家乡是四川的同学,先站起来分享了听到雅安地震时对亲朋好友的担心、挂念。另一位同学分享说,听到雅安地震的消息,同宿舍四川的同学哭着跑出去了,那一刻才知道地震曾给人带来怎样的痛苦和伤害。接着又有同学站起来念了一条短信,表达对娱乐化灾难的不满。也有同学说,其实地震唤醒了大家的死亡焦虑,“笑”是一种遮掩。
“笑”的确是一种遮掩,一种心理防御机制!曾经做过许多危机干预和创伤治疗的我,对于用“笑”来延缓“痛”、稀释“痛”、遮掩“痛”,并不陌生。在2003年SARS结束后给北京某中学学生做悲伤辅导时,我见过学生用故作轻松的语调讲述遇难老师的故事;在5·12大地震的心理援助中,我也见过当别人流泪时,伤痛最深的人却在笑。所以我告诉学生们,如果不用道德评判,而从心理学的角度来看,人们之所以“笑”,有时候是因为太痛了,害怕真的面对了,自己的情绪会失控,于是用“笑”,用“轻松”来掩饰。同时,同学们还有另一层担心,就是如果自己表露出真实情感,会不会受到别人的嘲笑。所以“笑”并不一定是没有同情心,而是对焦虑的一种遮掩。但当“笑”形成一种情境力量场时,也会消解我们同感他人的能力,让苦难失去分量,让生命失去尊严。(很遗憾当时没有讨论整个社会的低俗化、娱乐化倾向,我认为这种“去崇高”的倾向与人们缺少真正参与社会生活、参与社会治理的机会有关。娱乐化何尝不是整个社会转化焦虑的一种方式呢?)在这样的时候,也许比批评更好的做法是,告诉学生“笑”背后其实是害怕,是焦虑,请他们安静下来面对自己的内心,想一想生命的无常,然后试着用尊重生命的方式在心里去联结那些不幸遇难的人们。这也许比一个正式却没有投入的默哀,更能带给学生一些觉察与思考。

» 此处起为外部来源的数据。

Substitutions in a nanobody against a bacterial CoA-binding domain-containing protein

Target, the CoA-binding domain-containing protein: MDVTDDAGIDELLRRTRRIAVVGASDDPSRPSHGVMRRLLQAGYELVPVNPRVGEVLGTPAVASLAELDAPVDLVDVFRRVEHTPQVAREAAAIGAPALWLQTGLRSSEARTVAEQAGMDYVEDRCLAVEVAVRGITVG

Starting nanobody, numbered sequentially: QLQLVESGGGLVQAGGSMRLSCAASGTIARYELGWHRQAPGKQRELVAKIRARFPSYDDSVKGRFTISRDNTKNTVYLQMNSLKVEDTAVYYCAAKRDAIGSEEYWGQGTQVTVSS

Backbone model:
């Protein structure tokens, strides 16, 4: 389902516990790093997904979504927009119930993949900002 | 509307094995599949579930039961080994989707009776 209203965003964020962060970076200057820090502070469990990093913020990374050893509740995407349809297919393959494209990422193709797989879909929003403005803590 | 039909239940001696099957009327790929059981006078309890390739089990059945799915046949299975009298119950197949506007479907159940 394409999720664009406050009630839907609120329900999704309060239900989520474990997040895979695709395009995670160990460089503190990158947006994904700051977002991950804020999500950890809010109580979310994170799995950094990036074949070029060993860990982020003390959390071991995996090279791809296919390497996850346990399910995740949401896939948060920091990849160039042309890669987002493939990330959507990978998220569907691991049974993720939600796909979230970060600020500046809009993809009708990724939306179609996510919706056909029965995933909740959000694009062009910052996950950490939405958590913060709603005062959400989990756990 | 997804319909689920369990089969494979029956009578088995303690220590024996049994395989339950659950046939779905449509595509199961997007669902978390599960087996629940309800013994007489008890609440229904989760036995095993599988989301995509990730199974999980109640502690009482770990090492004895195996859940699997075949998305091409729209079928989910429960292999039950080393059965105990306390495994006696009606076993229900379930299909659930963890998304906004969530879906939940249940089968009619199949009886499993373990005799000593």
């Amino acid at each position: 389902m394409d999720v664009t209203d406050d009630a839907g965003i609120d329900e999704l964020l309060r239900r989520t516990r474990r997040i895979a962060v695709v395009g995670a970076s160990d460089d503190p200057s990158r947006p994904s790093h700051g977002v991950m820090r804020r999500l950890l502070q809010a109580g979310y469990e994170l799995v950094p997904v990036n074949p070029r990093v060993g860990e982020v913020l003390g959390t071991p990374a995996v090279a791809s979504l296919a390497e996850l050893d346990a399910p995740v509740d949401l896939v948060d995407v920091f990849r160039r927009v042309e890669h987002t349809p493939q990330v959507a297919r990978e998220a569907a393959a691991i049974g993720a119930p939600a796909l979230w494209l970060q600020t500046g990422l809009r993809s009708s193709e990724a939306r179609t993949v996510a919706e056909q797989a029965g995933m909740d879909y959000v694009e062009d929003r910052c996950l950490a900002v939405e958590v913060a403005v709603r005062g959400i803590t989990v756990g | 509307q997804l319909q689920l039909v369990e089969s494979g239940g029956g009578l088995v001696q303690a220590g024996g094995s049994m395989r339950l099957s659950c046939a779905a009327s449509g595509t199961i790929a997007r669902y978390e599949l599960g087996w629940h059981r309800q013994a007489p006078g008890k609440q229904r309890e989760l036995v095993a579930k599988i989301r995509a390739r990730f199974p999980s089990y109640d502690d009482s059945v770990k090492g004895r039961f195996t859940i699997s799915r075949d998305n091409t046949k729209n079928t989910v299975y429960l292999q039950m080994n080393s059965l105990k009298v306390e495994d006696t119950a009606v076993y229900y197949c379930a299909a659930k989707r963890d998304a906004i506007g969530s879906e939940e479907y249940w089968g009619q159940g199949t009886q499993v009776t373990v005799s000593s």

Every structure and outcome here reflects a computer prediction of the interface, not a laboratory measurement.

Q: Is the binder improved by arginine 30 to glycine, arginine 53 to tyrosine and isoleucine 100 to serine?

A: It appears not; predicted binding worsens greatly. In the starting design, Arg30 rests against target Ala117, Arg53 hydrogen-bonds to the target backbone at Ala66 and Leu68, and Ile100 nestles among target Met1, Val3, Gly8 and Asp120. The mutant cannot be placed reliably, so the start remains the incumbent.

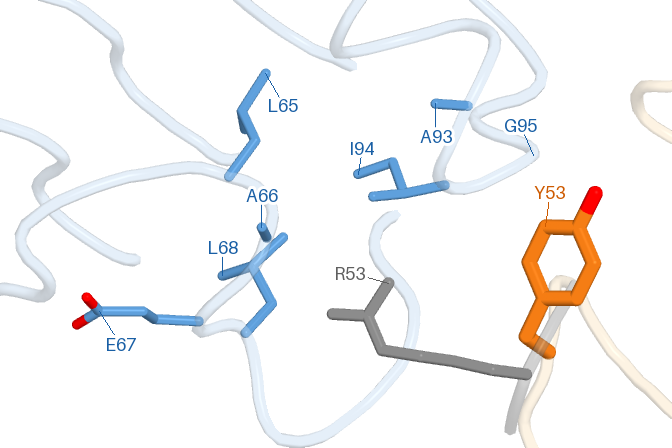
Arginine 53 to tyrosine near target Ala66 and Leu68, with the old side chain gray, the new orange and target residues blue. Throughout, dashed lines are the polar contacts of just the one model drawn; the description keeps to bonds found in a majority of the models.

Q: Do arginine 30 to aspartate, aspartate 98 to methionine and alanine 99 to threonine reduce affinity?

不过,想到年轻的学生们离自己的真实感受这么远,想到他们对流露真实情感的害怕,想到他们已经习惯于用娱乐来消解原本严肃的话题,我心里还是会有一些悲哀。因为我知道,当一个人与真实的自我疏离时,内心一定也是孤独的,是不喜欢自己的。有谁,会喜欢一个不真实的自己呢?